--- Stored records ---
------------

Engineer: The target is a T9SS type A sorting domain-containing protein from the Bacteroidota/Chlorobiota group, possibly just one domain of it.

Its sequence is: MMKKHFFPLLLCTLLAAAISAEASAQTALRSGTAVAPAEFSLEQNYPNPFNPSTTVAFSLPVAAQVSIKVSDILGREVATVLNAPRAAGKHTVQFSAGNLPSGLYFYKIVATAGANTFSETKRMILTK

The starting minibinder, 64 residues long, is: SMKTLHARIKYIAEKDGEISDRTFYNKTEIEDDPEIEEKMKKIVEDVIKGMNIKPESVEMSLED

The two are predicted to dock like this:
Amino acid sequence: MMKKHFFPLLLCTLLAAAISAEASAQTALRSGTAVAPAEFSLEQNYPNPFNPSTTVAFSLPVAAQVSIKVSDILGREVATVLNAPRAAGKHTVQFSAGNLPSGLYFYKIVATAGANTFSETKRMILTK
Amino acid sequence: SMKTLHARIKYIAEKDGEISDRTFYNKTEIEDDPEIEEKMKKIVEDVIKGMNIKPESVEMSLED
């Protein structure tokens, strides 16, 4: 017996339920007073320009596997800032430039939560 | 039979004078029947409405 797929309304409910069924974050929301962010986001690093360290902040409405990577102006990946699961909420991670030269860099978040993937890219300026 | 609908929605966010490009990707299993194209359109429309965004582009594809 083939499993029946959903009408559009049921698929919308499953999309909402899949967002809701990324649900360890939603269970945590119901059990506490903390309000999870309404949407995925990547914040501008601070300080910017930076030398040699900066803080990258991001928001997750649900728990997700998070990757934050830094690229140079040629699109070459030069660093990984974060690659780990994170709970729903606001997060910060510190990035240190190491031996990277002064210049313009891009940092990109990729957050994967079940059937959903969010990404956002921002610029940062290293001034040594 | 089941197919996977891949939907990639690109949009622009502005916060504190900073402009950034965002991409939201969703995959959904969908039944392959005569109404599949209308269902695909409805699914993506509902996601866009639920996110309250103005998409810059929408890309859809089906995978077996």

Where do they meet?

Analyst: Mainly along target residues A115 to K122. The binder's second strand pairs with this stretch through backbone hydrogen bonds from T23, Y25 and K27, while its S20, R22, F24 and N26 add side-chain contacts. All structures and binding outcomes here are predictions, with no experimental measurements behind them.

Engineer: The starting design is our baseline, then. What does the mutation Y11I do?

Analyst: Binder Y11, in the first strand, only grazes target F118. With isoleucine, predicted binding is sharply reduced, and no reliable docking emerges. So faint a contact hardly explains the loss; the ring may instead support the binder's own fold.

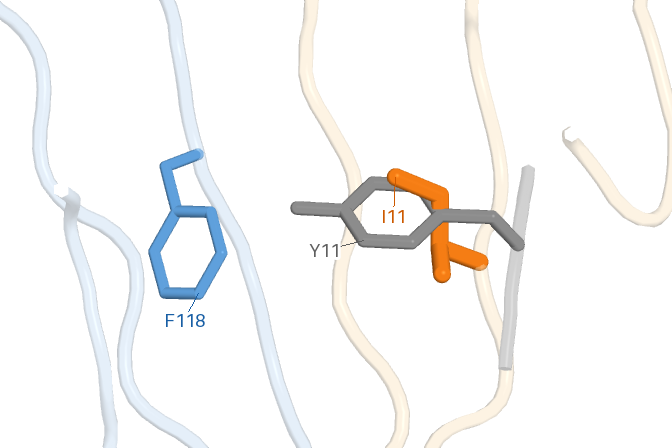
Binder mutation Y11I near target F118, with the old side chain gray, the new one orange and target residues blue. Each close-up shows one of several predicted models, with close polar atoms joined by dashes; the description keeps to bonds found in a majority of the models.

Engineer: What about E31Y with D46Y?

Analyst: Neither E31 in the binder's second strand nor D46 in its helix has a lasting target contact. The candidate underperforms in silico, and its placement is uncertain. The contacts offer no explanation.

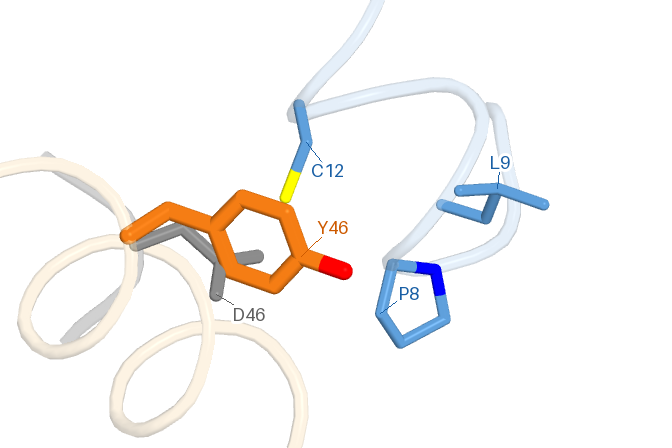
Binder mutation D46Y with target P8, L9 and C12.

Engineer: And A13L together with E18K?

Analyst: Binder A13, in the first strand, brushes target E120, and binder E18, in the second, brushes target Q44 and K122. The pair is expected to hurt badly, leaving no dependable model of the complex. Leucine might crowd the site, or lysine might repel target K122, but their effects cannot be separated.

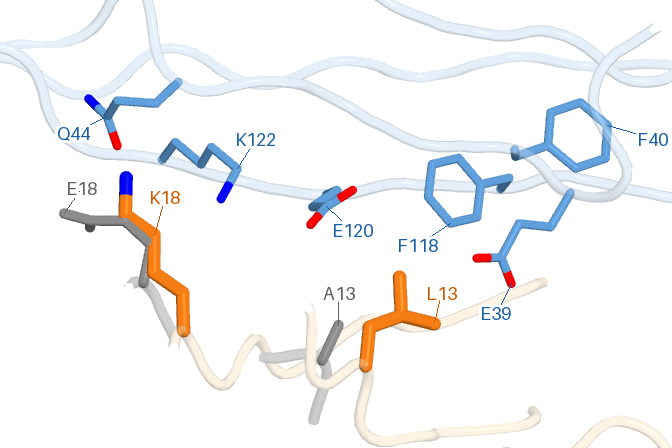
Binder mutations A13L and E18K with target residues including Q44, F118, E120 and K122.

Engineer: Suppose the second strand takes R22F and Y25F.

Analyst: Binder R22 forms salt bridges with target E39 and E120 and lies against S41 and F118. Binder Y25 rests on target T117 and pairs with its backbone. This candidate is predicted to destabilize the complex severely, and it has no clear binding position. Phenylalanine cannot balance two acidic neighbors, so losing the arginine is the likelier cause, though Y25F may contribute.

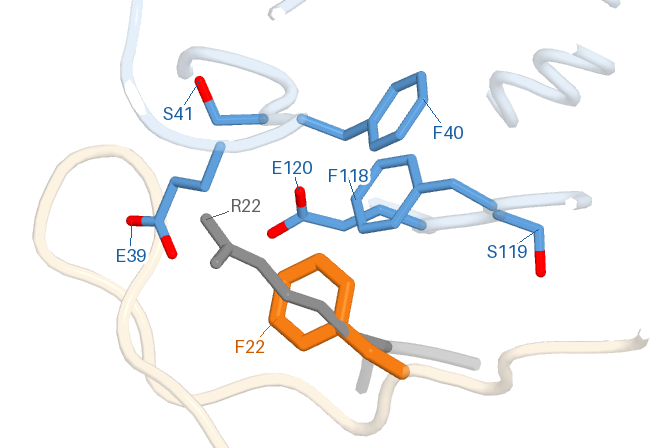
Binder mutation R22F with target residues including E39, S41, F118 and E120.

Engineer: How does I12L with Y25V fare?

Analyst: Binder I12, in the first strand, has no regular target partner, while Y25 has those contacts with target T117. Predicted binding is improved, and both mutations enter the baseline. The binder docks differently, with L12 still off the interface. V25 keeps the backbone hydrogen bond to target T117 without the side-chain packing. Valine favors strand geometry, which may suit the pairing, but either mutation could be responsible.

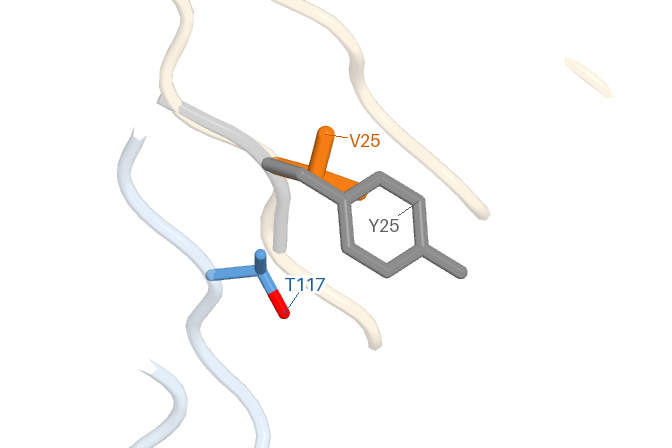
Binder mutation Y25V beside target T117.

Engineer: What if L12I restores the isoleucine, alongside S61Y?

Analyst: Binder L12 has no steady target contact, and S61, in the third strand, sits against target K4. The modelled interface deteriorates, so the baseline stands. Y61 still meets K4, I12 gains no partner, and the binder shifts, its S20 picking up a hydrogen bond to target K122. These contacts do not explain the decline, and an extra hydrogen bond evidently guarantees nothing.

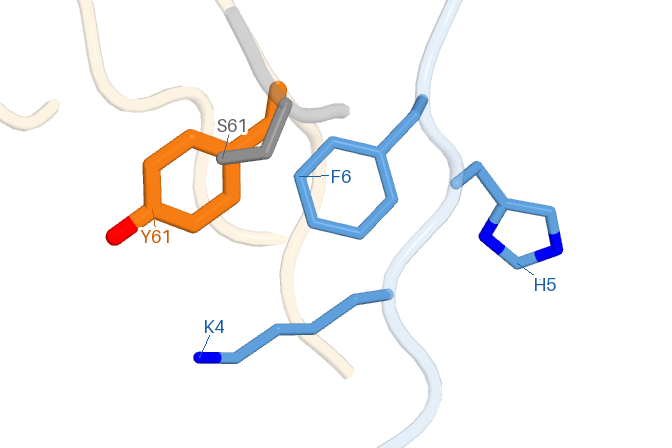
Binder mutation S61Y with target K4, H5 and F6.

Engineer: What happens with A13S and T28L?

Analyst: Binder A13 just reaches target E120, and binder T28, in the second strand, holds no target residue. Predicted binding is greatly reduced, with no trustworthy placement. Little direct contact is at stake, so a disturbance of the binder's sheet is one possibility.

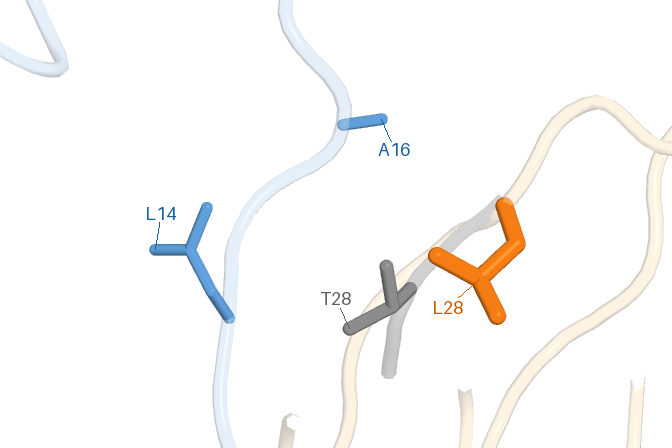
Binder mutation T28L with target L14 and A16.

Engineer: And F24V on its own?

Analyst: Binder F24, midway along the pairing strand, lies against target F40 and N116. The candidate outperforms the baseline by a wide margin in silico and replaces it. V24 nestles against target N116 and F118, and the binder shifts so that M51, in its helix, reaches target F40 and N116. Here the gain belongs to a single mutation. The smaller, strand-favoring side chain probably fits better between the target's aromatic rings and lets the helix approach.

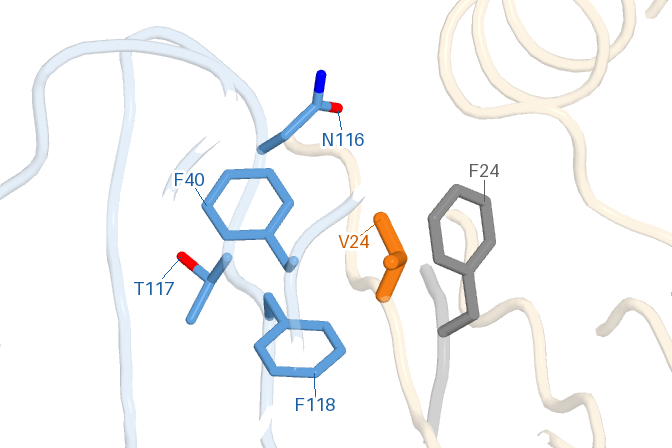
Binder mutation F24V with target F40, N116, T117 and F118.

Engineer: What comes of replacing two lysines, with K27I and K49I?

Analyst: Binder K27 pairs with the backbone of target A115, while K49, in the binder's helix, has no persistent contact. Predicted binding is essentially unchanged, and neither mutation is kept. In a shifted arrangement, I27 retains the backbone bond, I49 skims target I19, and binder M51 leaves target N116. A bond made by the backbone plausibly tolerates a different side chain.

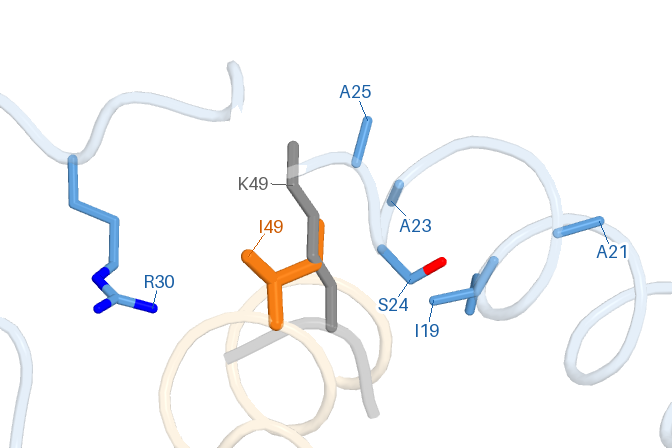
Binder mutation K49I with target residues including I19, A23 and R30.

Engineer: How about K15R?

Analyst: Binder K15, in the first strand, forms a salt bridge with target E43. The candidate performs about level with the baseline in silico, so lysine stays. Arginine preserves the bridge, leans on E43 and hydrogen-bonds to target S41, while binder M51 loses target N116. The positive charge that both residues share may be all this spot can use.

------------

--- WHAT YOU NEED TO DO ---
Search the entries for the string "placement" and copy each line where it occurs.

--- RESULT BELOW ---
Analyst: Neither E31 in the binder's second strand nor D46 in its helix has a lasting target contact. The candidate underperforms in silico, and its placement is uncertain. The contacts offer no explanation.
Analyst: Binder A13 just reaches target E120, and binder T28, in the second strand, holds no target residue. Predicted binding is greatly reduced, with no trustworthy placement. Little direct contact is at stake, so a disturbance of the binder's sheet is one possibility.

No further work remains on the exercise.